What you should do:
Entries below include pictures. Output exactly the lines from the one with "Solution: The model" down to the one with "## Design 5", both ends included, and leave the pictures out.

Collected data entries:
------------------------
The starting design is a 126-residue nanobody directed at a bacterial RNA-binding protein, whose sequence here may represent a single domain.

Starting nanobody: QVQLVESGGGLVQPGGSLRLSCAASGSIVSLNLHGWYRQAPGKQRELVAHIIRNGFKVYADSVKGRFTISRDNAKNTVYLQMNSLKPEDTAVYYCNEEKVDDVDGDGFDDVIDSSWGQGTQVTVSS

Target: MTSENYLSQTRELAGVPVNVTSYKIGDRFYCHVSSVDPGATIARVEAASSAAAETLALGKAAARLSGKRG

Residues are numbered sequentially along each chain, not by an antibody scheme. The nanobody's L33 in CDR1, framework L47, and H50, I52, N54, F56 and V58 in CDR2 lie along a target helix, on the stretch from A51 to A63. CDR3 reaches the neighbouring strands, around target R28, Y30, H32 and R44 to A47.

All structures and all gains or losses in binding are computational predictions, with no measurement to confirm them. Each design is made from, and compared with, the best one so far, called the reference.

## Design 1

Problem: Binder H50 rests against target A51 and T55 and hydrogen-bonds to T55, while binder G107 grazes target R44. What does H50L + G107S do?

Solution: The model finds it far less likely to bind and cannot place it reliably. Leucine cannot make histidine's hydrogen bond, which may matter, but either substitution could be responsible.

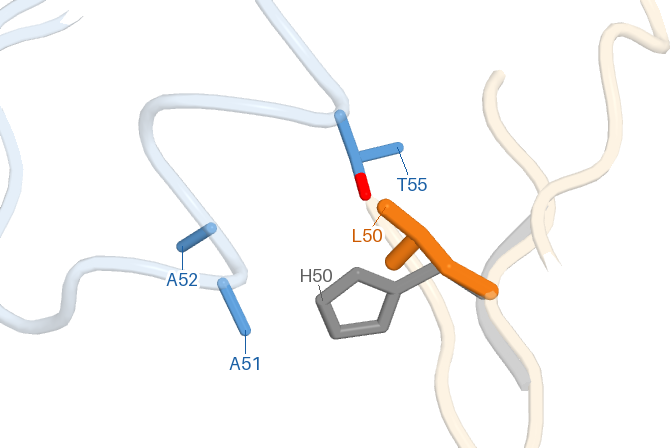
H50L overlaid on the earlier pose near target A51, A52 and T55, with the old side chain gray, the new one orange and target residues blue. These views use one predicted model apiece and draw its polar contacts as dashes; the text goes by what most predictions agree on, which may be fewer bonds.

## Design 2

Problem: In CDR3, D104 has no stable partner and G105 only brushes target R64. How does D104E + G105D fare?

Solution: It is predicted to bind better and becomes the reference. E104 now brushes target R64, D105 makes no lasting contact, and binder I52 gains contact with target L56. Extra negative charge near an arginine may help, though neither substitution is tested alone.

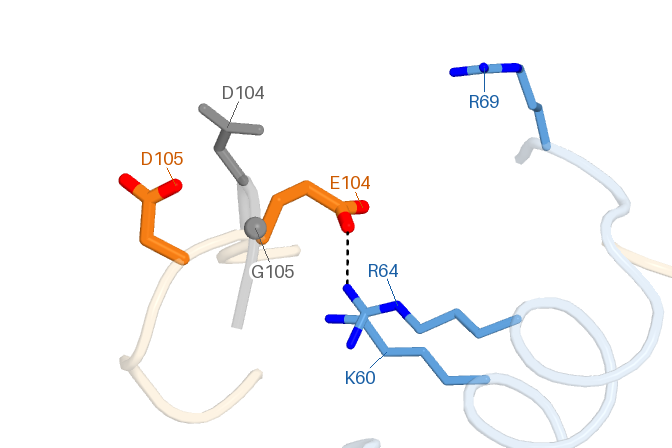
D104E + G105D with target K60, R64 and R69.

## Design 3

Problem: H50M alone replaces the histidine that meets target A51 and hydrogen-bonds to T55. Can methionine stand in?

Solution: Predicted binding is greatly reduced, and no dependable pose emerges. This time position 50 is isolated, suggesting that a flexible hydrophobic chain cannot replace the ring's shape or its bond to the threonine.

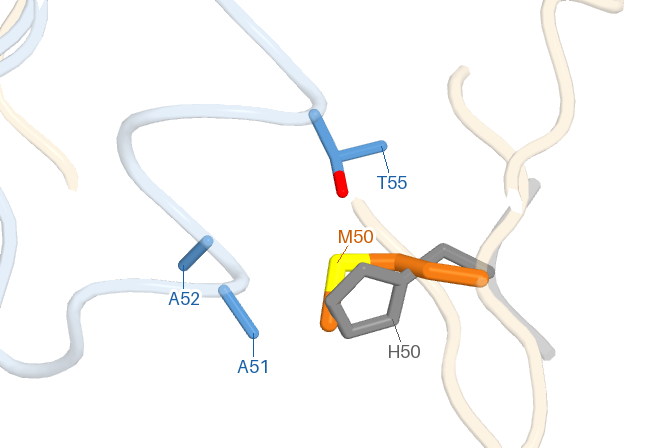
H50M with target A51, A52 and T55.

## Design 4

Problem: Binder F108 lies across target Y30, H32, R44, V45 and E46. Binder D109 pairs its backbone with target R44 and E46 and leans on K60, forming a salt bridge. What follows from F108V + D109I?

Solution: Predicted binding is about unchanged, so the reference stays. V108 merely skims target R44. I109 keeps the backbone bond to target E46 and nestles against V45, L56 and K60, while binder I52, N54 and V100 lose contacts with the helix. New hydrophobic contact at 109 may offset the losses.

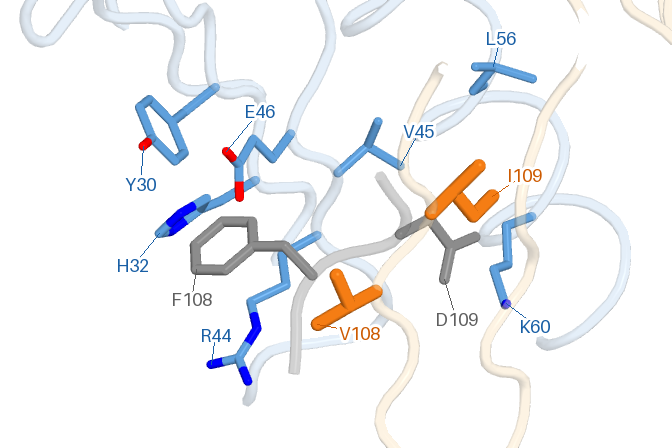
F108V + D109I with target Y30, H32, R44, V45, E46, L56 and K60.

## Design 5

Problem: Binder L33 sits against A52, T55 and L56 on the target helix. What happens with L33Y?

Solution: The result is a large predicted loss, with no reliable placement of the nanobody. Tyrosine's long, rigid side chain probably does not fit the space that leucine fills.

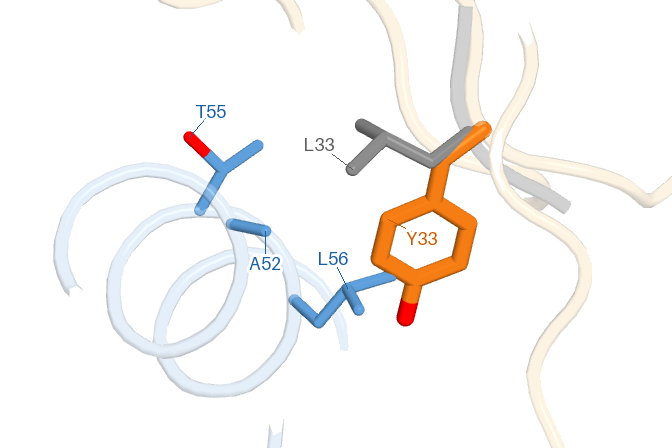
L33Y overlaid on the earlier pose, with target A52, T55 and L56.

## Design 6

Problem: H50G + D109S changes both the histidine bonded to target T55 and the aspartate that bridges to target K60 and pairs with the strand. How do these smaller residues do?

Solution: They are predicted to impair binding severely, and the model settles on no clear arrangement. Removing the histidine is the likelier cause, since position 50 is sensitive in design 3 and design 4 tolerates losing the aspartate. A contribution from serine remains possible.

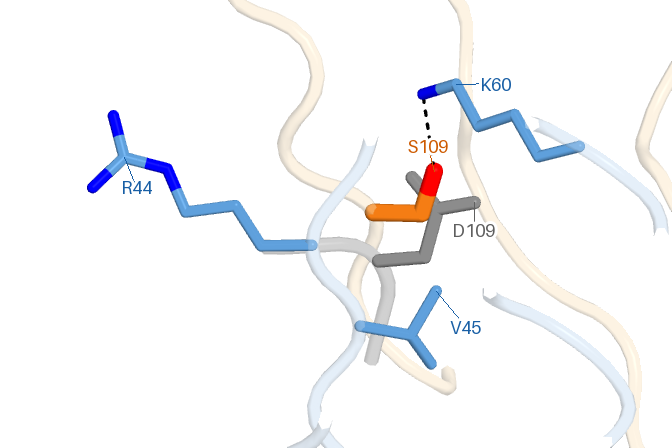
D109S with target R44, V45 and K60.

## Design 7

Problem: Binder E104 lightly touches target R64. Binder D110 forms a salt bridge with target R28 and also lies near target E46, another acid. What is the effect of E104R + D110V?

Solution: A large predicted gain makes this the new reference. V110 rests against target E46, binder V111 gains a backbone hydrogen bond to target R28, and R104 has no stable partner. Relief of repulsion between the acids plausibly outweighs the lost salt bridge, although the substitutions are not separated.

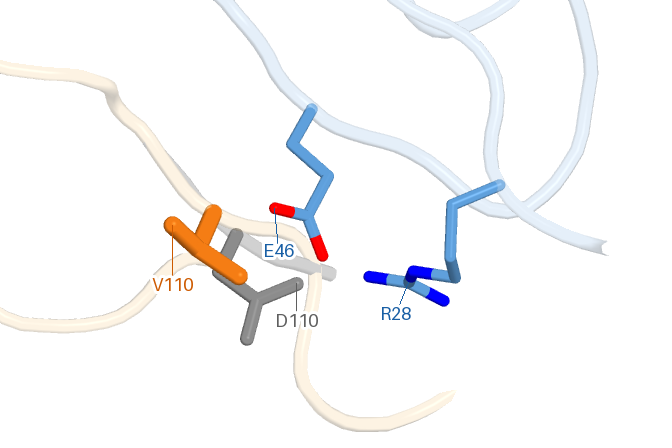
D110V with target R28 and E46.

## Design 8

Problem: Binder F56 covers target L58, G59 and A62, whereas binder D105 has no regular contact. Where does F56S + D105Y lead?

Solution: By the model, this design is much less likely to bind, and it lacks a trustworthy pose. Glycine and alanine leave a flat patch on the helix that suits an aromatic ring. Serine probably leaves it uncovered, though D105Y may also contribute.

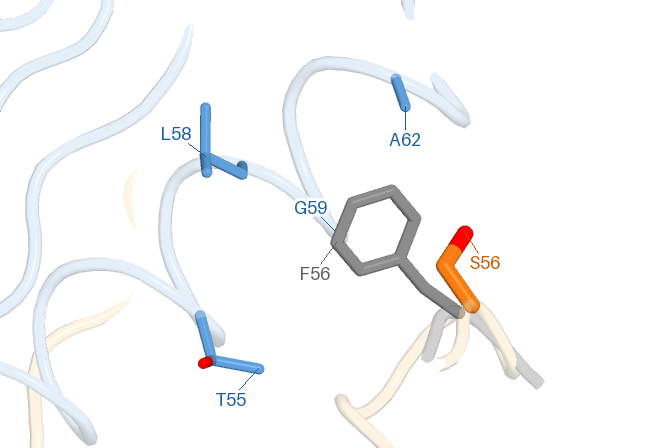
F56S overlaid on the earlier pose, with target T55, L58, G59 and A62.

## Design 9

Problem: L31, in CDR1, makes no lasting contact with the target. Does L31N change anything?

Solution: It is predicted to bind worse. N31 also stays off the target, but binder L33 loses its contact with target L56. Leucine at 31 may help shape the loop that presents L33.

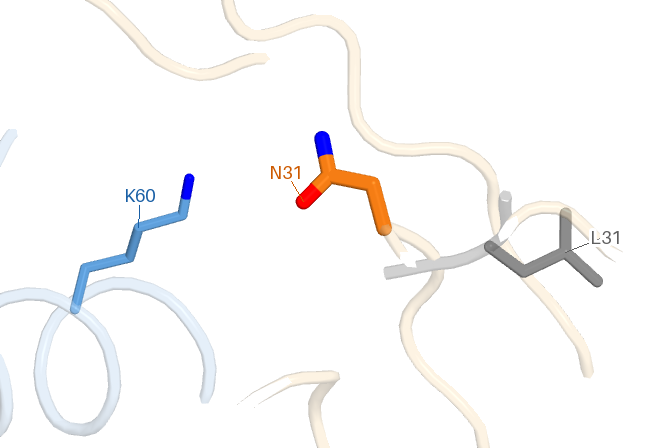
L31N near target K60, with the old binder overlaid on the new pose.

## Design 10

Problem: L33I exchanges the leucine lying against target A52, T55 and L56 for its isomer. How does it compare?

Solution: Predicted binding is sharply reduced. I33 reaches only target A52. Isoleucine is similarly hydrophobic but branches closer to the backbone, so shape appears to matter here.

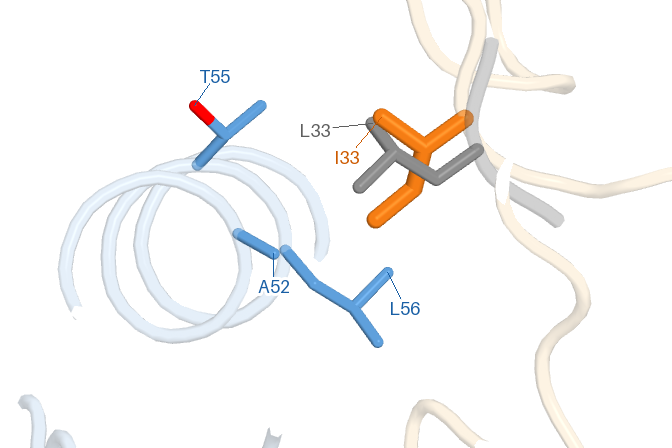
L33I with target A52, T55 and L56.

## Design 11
------------------------
Solution:
Solution: The model finds it far less likely to bind and cannot place it reliably. Leucine cannot make histidine's hydrogen bond, which may matter, but either substitution could be responsible.

H50L overlaid on the earlier pose near target A51, A52 and T55, with the old side chain gray, the new one orange and target residues blue. These views use one predicted model apiece and draw its polar contacts as dashes; the text goes by what most predictions agree on, which may be fewer bonds.

## Design 2

Problem: In CDR3, D104 has no stable partner and G105 only brushes target R64. How does D104E + G105D fare?

Solution: It is predicted to bind better and becomes the reference. E104 now brushes target R64, D105 makes no lasting contact, and binder I52 gains contact with target L56. Extra negative charge near an arginine may help, though neither substitution is tested alone.

D104E + G105D with target K60, R64 and R69.

## Design 3

Problem: H50M alone replaces the histidine that meets target A51 and hydrogen-bonds to T55. Can methionine stand in?

Solution: Predicted binding is greatly reduced, and no dependable pose emerges. This time position 50 is isolated, suggesting that a flexible hydrophobic chain cannot replace the ring's shape or its bond to the threonine.

H50M with target A51, A52 and T55.

## Design 4

Problem: Binder F108 lies across target Y30, H32, R44, V45 and E46. Binder D109 pairs its backbone with target R44 and E46 and leans on K60, forming a salt bridge. What follows from F108V + D109I?

Solution: Predicted binding is about unchanged, so the reference stays. V108 merely skims target R44. I109 keeps the backbone bond to target E46 and nestles against V45, L56 and K60, while binder I52, N54 and V100 lose contacts with the helix. New hydrophobic contact at 109 may offset the losses.

F108V + D109I with target Y30, H32, R44, V45, E46, L56 and K60.

## Design 5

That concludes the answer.